*** EXERCISE MATERIALS ***

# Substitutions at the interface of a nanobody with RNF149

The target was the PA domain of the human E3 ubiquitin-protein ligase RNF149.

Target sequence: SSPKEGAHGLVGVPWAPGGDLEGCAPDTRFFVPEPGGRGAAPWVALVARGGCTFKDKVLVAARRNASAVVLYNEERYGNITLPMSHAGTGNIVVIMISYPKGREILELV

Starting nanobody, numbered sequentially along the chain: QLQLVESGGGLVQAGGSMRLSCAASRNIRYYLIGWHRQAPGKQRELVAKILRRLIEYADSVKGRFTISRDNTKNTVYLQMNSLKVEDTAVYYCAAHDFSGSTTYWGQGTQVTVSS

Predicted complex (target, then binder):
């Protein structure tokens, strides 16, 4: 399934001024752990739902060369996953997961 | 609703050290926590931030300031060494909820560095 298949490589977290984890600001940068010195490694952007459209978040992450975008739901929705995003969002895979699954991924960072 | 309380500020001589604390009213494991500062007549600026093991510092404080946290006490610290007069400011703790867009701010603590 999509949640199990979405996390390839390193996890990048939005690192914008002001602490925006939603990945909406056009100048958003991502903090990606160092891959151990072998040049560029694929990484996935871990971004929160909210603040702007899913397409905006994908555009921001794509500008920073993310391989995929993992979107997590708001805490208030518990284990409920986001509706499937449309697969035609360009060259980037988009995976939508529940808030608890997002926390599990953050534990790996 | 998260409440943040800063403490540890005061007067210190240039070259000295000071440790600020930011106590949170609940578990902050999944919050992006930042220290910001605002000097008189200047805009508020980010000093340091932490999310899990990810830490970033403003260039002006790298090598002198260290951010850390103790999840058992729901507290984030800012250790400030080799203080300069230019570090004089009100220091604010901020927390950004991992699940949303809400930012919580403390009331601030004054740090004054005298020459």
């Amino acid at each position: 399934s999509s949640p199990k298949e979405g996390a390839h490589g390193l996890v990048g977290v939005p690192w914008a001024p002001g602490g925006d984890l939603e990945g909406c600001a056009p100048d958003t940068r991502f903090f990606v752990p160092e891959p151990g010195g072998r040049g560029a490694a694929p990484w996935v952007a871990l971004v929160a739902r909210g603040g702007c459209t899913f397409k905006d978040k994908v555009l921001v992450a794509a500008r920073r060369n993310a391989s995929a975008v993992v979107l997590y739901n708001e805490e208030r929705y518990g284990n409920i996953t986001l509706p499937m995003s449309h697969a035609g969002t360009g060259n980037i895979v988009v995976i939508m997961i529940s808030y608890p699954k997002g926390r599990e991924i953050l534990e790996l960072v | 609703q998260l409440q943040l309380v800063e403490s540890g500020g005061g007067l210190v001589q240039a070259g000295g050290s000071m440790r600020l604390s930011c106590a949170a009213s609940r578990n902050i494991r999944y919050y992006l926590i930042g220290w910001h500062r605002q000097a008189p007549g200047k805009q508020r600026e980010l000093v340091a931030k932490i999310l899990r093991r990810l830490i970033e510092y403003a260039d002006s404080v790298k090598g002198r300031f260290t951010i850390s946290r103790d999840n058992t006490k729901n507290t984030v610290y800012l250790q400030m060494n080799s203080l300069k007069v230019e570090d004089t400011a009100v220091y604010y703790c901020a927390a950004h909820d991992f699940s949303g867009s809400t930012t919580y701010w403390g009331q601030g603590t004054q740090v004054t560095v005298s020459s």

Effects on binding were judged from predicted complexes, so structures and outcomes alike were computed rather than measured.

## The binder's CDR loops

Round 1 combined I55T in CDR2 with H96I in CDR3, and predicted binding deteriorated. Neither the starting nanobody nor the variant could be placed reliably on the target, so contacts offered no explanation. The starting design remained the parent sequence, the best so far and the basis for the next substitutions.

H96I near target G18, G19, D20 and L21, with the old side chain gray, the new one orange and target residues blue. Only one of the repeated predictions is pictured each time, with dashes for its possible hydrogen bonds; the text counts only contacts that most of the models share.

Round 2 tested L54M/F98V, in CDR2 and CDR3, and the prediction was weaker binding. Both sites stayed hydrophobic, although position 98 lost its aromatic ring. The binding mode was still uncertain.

*** End of EXERCISE MATERIALS ***
*** EXERCISE MATERIALS ***

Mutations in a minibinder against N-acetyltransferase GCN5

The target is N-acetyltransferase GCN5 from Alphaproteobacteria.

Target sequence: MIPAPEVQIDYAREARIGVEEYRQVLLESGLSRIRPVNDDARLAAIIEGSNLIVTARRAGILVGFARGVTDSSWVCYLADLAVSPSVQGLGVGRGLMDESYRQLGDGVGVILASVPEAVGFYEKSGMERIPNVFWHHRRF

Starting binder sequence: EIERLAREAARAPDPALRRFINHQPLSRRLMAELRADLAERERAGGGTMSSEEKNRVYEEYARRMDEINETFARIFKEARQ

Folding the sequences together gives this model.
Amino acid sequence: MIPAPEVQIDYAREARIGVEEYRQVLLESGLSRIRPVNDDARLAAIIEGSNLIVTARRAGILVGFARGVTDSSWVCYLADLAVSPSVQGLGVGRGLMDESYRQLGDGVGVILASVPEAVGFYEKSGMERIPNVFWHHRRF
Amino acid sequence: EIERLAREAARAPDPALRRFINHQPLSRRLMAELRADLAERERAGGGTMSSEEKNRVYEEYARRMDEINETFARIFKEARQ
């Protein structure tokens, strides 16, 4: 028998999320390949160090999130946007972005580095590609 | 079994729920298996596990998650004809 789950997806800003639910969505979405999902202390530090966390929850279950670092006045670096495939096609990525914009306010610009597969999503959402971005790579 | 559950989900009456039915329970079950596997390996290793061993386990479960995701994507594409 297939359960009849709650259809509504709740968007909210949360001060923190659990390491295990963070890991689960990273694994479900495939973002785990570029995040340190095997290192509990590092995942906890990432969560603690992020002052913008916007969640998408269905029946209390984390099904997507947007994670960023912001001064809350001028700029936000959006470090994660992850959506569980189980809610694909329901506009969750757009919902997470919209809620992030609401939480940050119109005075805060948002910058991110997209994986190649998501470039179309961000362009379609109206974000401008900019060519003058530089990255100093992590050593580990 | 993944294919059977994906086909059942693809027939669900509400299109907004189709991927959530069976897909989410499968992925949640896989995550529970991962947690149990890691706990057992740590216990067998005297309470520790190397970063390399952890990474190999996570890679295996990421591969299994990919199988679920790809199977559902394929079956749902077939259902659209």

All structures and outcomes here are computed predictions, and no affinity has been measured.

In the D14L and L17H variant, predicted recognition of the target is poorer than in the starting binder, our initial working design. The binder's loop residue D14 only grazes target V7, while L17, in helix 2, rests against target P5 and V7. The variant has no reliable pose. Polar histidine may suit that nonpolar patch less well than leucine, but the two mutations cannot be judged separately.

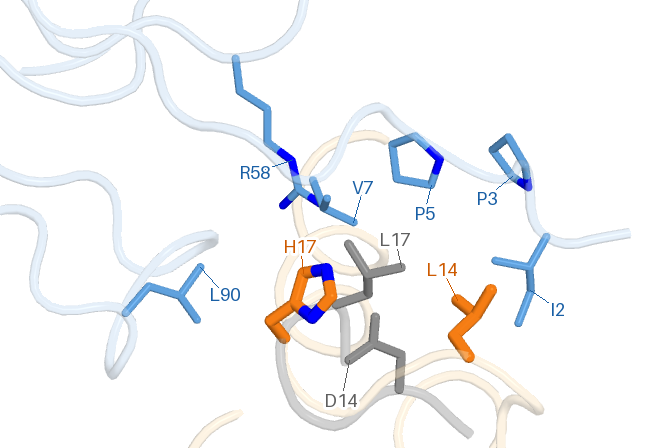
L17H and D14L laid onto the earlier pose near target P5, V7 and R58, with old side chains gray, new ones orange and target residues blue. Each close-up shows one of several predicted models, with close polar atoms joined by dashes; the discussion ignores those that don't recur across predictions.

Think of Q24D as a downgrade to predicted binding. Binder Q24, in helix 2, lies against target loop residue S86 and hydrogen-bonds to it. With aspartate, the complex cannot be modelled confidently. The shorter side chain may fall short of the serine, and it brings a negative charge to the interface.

*** End of EXERCISE MATERIALS ***
*** EXERCISE MATERIALS ***

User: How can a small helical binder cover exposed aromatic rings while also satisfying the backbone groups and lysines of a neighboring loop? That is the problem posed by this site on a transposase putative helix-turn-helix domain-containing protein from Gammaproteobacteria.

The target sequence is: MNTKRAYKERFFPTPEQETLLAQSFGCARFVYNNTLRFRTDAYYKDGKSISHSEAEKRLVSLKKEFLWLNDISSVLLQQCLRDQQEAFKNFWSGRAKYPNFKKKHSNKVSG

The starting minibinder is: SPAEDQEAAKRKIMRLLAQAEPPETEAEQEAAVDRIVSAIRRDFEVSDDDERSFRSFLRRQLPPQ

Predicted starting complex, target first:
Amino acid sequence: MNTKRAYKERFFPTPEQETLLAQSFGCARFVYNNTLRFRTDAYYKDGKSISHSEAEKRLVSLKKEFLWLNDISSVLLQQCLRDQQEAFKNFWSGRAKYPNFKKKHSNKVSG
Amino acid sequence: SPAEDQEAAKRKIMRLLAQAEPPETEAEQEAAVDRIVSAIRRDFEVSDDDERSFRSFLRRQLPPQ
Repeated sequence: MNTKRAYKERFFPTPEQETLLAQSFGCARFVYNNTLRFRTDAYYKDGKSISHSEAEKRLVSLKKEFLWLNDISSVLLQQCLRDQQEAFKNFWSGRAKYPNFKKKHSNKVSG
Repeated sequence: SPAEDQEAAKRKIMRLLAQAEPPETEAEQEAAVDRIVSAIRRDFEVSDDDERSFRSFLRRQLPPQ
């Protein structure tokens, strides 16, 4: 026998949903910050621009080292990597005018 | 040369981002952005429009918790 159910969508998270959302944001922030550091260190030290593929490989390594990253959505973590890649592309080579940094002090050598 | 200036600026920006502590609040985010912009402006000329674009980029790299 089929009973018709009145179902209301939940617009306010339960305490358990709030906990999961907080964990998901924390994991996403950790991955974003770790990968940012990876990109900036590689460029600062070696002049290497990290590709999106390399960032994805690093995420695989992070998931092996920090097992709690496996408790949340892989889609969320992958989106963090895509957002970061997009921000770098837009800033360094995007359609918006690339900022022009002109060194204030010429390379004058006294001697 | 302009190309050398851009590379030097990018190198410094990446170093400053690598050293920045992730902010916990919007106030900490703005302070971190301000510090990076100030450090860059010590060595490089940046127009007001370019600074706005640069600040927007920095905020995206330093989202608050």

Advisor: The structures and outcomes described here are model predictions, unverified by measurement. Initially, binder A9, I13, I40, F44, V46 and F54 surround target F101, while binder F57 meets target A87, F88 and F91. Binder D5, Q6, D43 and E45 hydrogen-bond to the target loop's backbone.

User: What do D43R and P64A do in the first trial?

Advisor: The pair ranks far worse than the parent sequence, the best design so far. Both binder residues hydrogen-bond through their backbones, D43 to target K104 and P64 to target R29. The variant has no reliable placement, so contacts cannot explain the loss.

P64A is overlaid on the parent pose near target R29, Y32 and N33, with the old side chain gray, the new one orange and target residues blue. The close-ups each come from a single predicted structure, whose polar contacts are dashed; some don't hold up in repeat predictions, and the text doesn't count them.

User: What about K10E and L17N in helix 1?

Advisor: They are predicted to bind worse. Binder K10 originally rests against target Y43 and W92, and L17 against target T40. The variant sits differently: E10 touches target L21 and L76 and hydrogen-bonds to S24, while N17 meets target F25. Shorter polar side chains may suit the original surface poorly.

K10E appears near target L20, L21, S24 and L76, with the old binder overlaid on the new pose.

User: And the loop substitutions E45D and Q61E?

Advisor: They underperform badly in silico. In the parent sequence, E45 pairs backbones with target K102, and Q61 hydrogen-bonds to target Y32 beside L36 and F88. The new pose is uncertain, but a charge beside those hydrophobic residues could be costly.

*** End of EXERCISE MATERIALS ***

**WHAT IS NEEDED:**
Find every line above that includes the word "MNTKRAYKERFFPTPEQETLLAQSFGCARFVYNNTLRFRTDAYYKDGKSISHSEAEKRLVSLKKEFLWLNDISSVLLQQCLRDQQEAFKNFWSGRAKYPNFKKKHSNKVSG", then state how many there are and nothing more.

**SOLVED PROBLEM:**
3